Bu millete bir haller oldu.
Üzerindeki ölü toprağı kalkmış, birden uyanmış, her şeyin farkına varmış gibi bir haller…
Memlekette olup biten her şeyin bütün mesuliyetini üstlenmiş gibi bir haller…
Yürüyüşü bile değişti. Daha dik, daha vakur, daha kendinden emin ve yere daha sağlam basarak yürüyor.
Yürürken sağı solu kollayarak, çevresindeki her bir şeyden önce kendisi haberdar olması gerekiyormuş gibiher yeri teftiş ederekyürüyor.
Olacak olan bütün namüsait durumlara anında müdahale edecekmiş gibi her daim tetikte.

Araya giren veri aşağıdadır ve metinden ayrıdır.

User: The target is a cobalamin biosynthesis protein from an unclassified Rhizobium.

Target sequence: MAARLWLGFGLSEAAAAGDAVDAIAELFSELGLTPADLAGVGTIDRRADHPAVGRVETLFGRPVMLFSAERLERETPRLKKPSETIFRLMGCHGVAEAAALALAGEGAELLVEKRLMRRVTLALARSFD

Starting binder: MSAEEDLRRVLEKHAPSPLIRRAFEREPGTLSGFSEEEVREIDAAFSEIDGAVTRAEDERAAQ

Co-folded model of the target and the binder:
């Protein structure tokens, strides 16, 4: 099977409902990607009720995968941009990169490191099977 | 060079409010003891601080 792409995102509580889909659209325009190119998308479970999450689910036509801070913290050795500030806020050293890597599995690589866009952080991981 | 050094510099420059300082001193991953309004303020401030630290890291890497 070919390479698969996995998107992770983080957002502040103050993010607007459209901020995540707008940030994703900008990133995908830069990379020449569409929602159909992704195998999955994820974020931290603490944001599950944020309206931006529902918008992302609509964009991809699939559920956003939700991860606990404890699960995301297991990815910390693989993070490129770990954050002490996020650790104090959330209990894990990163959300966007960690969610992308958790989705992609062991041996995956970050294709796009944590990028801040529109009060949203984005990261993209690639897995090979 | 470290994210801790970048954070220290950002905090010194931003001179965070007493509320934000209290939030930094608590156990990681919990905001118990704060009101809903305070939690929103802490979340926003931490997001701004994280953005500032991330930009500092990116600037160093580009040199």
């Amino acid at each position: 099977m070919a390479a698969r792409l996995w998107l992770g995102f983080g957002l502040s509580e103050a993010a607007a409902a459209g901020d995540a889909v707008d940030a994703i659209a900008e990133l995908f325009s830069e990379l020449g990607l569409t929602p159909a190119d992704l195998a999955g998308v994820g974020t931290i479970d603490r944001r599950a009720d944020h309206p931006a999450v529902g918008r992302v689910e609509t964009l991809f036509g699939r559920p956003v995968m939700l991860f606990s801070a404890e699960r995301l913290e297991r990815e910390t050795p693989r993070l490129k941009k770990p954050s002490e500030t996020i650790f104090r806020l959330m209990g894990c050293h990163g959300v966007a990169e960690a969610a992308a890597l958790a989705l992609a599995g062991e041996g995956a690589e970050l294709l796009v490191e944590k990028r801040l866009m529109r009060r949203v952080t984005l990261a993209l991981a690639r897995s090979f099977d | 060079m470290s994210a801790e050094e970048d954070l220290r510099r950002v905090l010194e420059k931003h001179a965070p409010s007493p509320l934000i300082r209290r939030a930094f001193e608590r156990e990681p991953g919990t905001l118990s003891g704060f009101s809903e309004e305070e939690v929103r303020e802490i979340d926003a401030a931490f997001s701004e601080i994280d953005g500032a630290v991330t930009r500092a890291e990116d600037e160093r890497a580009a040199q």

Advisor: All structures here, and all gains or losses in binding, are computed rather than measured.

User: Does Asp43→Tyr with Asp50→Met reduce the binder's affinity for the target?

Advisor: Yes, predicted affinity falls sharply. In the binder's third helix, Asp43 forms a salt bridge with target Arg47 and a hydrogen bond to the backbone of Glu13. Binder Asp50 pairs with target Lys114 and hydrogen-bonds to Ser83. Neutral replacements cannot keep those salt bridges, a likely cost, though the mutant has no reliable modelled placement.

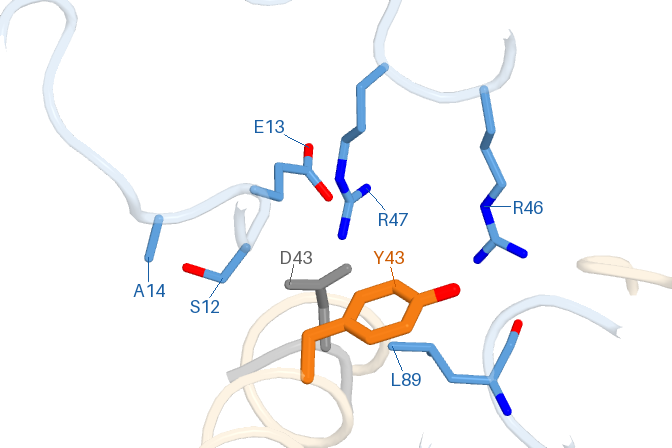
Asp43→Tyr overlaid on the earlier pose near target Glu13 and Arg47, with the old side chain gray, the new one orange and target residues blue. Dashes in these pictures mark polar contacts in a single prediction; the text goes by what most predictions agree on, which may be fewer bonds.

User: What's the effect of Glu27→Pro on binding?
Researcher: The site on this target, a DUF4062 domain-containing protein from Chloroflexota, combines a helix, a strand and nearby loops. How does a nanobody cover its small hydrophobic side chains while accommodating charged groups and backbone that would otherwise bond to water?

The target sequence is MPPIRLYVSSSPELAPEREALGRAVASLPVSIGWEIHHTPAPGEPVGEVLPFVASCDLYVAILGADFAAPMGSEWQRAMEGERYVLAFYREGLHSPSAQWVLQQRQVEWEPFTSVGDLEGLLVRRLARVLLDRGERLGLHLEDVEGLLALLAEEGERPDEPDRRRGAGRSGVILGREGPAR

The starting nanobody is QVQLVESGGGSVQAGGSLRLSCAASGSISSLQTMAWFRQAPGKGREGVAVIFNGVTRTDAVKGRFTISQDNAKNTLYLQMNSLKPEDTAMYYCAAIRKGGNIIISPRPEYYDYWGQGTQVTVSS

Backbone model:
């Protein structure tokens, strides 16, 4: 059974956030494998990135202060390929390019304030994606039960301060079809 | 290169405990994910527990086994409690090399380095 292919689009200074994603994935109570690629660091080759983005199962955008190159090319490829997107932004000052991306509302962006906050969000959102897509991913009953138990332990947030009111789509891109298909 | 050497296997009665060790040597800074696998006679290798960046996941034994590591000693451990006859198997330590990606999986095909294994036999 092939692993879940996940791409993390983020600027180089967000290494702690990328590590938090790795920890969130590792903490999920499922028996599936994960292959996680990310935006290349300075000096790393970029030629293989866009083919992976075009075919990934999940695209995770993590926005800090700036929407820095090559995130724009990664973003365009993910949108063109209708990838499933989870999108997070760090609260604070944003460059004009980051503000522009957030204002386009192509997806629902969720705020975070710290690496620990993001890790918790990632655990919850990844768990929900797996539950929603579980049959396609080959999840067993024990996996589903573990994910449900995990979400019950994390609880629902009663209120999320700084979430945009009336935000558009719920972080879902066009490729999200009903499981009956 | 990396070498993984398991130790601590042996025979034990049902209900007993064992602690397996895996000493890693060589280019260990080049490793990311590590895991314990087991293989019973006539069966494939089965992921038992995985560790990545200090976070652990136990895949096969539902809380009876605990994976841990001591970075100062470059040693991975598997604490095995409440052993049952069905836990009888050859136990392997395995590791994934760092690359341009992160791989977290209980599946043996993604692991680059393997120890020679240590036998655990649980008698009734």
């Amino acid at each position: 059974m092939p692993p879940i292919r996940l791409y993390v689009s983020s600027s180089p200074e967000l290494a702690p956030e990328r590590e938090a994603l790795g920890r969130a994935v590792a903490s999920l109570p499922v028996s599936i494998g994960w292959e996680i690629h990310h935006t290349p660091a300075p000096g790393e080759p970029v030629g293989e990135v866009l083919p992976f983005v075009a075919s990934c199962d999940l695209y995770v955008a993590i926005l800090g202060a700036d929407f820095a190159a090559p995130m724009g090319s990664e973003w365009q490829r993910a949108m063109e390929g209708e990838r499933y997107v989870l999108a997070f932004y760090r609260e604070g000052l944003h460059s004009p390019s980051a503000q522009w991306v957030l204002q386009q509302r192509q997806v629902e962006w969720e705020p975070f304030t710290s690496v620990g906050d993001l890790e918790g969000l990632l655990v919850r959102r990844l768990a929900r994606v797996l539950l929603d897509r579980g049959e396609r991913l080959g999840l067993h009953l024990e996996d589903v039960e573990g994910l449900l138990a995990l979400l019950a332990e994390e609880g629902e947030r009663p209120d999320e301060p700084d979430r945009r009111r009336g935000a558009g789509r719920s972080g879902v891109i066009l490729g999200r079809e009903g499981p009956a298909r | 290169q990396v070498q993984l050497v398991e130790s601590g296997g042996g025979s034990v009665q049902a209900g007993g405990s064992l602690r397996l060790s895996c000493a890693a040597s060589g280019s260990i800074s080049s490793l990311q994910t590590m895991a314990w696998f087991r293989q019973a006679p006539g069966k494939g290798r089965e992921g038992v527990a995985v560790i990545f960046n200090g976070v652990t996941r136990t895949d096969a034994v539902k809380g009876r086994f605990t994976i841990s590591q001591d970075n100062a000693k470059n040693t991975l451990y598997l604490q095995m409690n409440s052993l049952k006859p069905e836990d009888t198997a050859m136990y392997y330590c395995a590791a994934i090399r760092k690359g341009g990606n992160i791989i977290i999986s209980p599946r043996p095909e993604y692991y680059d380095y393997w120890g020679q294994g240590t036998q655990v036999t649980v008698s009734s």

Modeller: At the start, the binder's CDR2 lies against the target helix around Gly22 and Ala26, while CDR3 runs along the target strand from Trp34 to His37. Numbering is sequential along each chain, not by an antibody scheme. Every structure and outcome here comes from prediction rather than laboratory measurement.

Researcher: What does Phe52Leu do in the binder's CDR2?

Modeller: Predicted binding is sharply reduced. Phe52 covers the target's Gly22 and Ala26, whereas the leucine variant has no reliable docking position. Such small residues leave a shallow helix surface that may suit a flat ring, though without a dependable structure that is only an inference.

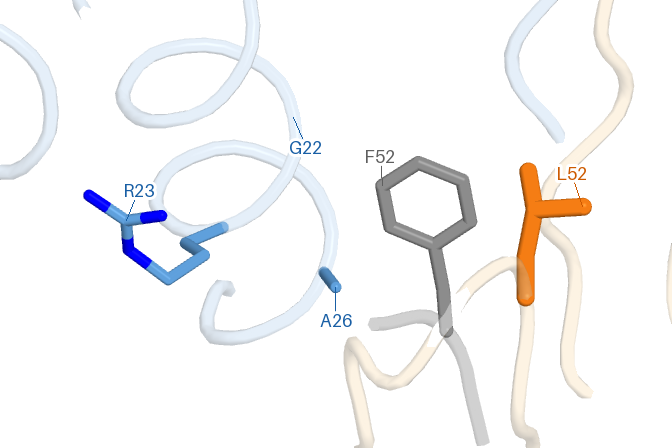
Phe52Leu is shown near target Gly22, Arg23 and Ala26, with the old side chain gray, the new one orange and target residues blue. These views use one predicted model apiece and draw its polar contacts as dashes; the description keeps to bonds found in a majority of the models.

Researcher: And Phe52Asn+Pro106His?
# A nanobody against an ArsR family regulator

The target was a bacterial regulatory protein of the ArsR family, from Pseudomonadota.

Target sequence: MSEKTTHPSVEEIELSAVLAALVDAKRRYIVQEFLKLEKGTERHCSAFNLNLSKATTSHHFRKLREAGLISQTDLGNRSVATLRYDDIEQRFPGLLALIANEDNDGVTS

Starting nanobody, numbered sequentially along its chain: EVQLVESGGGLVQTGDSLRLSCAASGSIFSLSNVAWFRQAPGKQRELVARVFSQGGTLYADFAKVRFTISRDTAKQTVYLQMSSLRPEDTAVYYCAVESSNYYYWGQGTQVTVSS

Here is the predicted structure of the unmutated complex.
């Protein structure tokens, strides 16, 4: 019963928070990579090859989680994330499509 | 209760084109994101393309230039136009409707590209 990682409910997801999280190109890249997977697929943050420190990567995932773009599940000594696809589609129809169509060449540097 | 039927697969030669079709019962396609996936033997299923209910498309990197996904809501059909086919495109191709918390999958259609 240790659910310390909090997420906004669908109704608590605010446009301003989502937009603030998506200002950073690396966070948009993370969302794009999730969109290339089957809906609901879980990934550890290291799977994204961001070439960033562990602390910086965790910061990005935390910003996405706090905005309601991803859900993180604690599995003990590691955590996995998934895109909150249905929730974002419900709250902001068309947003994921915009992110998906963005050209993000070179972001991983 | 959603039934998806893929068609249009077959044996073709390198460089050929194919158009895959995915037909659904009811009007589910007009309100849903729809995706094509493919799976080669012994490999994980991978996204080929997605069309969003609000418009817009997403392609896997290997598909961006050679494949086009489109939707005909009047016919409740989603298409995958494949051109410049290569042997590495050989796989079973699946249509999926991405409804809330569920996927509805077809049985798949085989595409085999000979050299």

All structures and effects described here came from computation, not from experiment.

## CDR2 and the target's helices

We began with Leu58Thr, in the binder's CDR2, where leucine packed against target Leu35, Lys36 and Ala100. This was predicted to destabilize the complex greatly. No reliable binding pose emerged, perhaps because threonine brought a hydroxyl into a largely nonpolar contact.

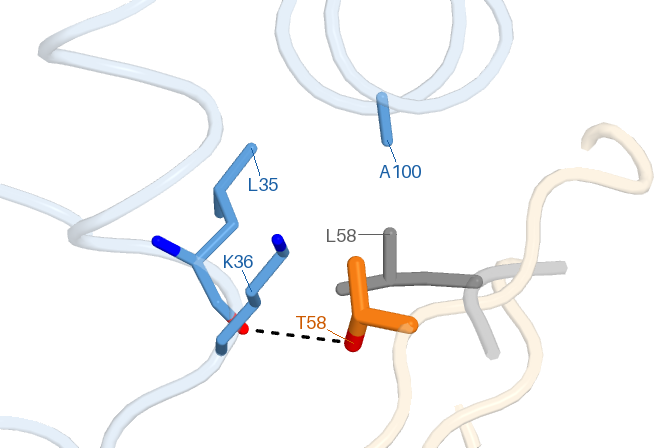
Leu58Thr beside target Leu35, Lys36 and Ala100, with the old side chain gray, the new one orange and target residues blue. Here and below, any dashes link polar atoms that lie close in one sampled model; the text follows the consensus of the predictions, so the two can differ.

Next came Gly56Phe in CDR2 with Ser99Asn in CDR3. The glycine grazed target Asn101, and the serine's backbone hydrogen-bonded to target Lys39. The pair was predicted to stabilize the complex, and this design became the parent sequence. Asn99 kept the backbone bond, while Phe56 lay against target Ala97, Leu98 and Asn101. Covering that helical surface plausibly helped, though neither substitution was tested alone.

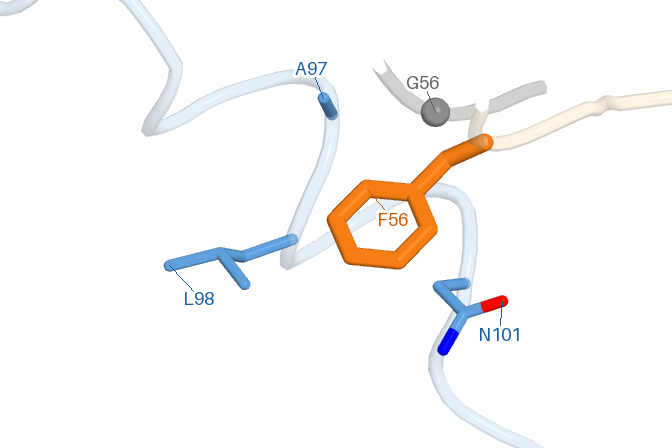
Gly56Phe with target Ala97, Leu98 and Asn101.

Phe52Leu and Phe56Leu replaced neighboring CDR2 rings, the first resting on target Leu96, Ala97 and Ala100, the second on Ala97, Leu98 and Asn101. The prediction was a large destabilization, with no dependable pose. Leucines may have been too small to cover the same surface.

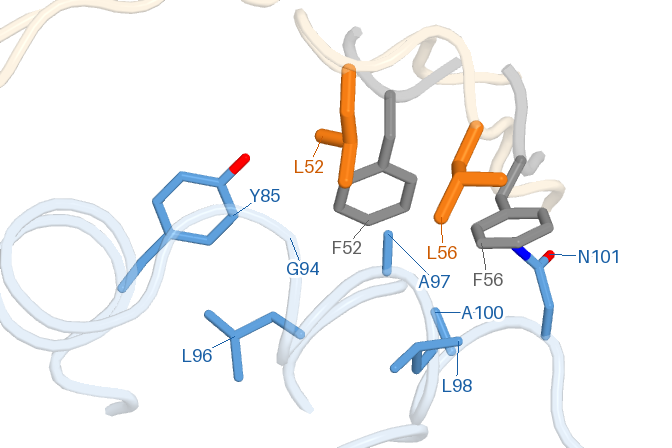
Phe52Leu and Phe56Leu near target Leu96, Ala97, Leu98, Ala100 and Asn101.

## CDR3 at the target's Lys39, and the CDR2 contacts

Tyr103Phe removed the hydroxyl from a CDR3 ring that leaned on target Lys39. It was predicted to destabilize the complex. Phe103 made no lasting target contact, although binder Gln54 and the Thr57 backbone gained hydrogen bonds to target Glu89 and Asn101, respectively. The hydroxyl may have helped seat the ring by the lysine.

Mahalle aralarında kavga eden kedi ve köpekleri bile müşfik bir baba sevecenliğiyle, şefkatle ayırıyor.
Tezgâhına sebze, meyve boşaltan manav ile kamyon arasındaki zincire dâhil olarak karpuz sallıyor.
Çöpleri yanlış yere dökenleri azarlıyor, yanmayan sokak lambalarını bile kontrol ediyor.
Resmi kurum önlerinden, özellikle de emniyet, karakol ve askeri binaların önünden geçerken sağı solu iyice kolaçan ediyor, bir terslik var mı diye neredeyse içtima yapan komutan edasıyla gözlerini askerden, polisten ayırmıyor.
Gazete bayii önünde adeta bütün gazeteleri gözden geçiriyor; her sabah medya takibini ihmal etmiyor; hangi gazetenin ne yazdığına, nerede durduğuna dikkat kesiliyor.
Meydanları boş bıraktığı için biraz huzursuz ama hayatın normale dönmesi gerektiğinin farkındalığıyla, canı sıkılarak bakıyor boşalan alanlara.
Koca şehirde, bütün kalabalıkları tanıyacakmış gibi, tanımadığı insanlara işkillenerek bakıyor, hele selamsız, sabahsız geçenlere iyice ayar oluyor.
Cebinde küçük bir defter, tuttuğu notları, yaptığı listeyi sürekli güncelliyor; memleketi kendisine zimmetlemişler gibi, devletin vazifeli hafiyesi gibi, nerede bir casus, nerede bir vatan haini, nerede bir gayrı meşru vaziyet, her nahoş durumu hemen yazıyor.
Adeta her durumdan bir vazife çıkartıyor.
Geçen gün, bir müezzin sabah namazını yanlışlıkla bir saat erken okuyunca hemen 155’i arayarak “Bir durum mu var, sokağa çıkalım mı, meydanları dolduralım mı?” diye sormuş, huzursuzluğu geçmeyince kalabalığı vilayetin önüne yığmıştı.
İşi gücü bırakmış, belki bir simit parası bile yok fakat hayatın tabii akışına engel gördüğü her menfi durumu bertaraf edecek kudreti varmış, dahası resmen yönetime el koymuş gibi hareket ediyor.
Ara ara da gökyüzüne bakıyor, havada uçan kuşlardan bile mesul hissediyor kendini.
Yukarıda kuşları ürkütecek bir gürültü, olağan dışı bir hareketlilik vuku bulursa diye her daim tetikte; en yüksek binaya çıkacak ve hava trafiğinin seyrini bozan jetlere, helikopterlere “Biz hâlâ buradayız, ona göre…” ihtarını ve ikazını yapacak.
Böyle bir kendine güven ve böyle bir ‘ego patlaması’…
Yemeyi içmeyi, işi gücü, uykuyu unutmuş, vatanı, milleti için her şeyinden vaz geçmiş insanlara memleketin her yerinde rastlamak mümkün bu günlerde.
Eskiden her mahallenin asayişini sağlayan, hırsızlığı, uğursuzluğu önleyen, mahallenin namusunu kollayan, gece bekçilerine yardım eden bir kabadayısı olurdu.
Şimdi her şehrin birden fazla, onlarca, yüzlerde böyle babacan kabadayıları var.